2021 ESA Annual Meeting (August 2 - 6)

Canopy spectral reflectance detects oak wilt in red oaks across the landscape

On Demand
Gerard Sapes, Department of Ecology, Evolution, and Behavior, University of Minnesota;
Background/Question/Methods

Oak wilt, a disease caused by the invasive fungal pathogen Bretziella fagacearum, is one of the greatest threats to oak trees in the Midwest. Consequently, there is increasing interest in early detection and monitoring of its spread. Canopy spectral reflectance is influenced by chemical and structural traits of species and their physiological status, information that can be combined to identify diseased oaks. Here, we develop statistical models for oak wilt detection at the landscape scale using imaging spectroscopy data collected by two airborne systems covering different wavelength ranges (400-1100 nm, visible to near infrared, and 400-2500 nm, visible to short-wave infrared, respectively). We coupled ground-level tree identification and symptomatic crown surveys with airborne imaging spectroscopy to identify potential host species – the vulnerable red oaks-- and to detect oak wilt at early stages of disease development in a temperate, mixed hardwood forest.
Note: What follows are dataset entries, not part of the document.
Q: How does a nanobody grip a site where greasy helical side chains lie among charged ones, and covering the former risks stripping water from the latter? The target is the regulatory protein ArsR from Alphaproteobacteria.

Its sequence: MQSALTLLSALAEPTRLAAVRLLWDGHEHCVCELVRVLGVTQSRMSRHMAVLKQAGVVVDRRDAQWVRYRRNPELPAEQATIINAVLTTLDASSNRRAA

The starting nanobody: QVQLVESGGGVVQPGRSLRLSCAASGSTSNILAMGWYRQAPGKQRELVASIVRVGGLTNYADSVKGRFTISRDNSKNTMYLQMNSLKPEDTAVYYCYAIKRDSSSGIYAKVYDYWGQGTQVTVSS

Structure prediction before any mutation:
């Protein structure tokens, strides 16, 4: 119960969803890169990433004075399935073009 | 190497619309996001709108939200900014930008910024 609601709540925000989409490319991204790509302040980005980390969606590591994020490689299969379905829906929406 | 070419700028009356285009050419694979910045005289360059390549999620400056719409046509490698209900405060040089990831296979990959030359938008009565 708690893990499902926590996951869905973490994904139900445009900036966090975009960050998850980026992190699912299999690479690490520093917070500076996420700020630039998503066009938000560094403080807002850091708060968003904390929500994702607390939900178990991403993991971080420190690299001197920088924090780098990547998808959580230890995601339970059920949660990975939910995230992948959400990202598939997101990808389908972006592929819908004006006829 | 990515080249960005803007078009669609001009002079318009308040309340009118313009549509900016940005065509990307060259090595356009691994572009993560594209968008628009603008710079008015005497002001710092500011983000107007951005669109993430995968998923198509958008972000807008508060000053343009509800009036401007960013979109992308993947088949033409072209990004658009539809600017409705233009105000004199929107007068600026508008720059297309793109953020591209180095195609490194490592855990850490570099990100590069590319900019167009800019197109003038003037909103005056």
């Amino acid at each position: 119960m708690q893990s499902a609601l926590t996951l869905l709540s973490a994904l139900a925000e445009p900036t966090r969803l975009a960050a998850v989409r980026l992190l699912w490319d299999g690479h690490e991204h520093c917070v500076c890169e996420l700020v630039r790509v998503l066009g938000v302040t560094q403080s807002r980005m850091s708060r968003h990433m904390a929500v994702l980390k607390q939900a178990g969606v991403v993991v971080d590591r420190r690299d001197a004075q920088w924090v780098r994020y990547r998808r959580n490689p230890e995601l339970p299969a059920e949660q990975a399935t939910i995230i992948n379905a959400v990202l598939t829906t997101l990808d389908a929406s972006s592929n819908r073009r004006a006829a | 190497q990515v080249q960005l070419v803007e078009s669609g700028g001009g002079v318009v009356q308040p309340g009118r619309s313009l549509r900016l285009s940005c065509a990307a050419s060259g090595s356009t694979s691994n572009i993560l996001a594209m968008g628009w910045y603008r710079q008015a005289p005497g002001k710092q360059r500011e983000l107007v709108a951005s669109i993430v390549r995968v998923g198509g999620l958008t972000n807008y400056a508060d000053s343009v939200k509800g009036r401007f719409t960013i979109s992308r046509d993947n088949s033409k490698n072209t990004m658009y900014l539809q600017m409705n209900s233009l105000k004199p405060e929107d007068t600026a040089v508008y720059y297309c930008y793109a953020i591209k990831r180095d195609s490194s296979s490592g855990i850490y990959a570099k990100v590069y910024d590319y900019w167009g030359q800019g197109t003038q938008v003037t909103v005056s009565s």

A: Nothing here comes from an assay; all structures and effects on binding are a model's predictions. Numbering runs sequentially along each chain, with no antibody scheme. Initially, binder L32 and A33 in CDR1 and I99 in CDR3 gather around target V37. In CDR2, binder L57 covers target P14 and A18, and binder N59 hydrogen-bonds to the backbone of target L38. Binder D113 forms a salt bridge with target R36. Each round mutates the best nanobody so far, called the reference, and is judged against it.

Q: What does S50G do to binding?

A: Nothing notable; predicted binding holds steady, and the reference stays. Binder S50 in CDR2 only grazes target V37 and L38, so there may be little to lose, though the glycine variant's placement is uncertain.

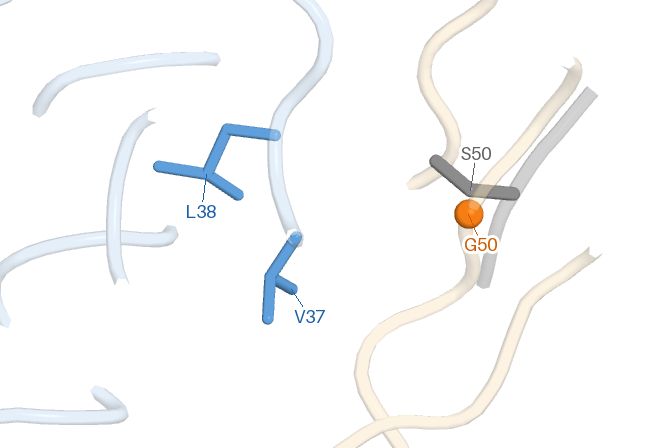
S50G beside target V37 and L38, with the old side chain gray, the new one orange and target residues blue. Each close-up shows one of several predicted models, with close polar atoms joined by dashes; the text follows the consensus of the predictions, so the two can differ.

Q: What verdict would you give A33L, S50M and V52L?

We compared different wavelength ranges and flight times to assess the contribution of the short-wave infrared and the timing of data collection for oak wilt assessments. Finally, we tested the extent to which spectral indices associated with canopy physiological attributes, including photoprotective pigment content, photosynthetic function, and water status, were capable of differentiating healthy and diseased red oaks.

Results/Conclusions

We achieved high accuracy through a stepwise classification process. We first distinguished oaks from other species (90% accuracy), then red oaks from white oaks (93% accuracy), and, lastly, diseased from healthy trees (80% accuracy). Our results indicate that analytical approaches that include the short-wave infrared regions of the reflectance spectrum provide statistically simpler and more accurate models. Additionally, we identified several spectral indices associated with physiological status that detected statistically significant differences between healthy and diseased trees. Overall, these indices better differentiated healthy and diseased oak trees during late summer, especially indices associated with canopy photosynthetic and water status performed particularly well. In summary, our results from classification models and physiological indices indicate that detection accuracy increases when late summer data are used, likely because physiological decline in diseased trees is more pronounced. Our study suggests that managers can use a combination of models developed for imaging spectroscopy and multispectral indices across the landscape and at the stand level to detect oak wilt at early stages of disease development, and potentially before the pathogen has spread to surrounding healthy trees.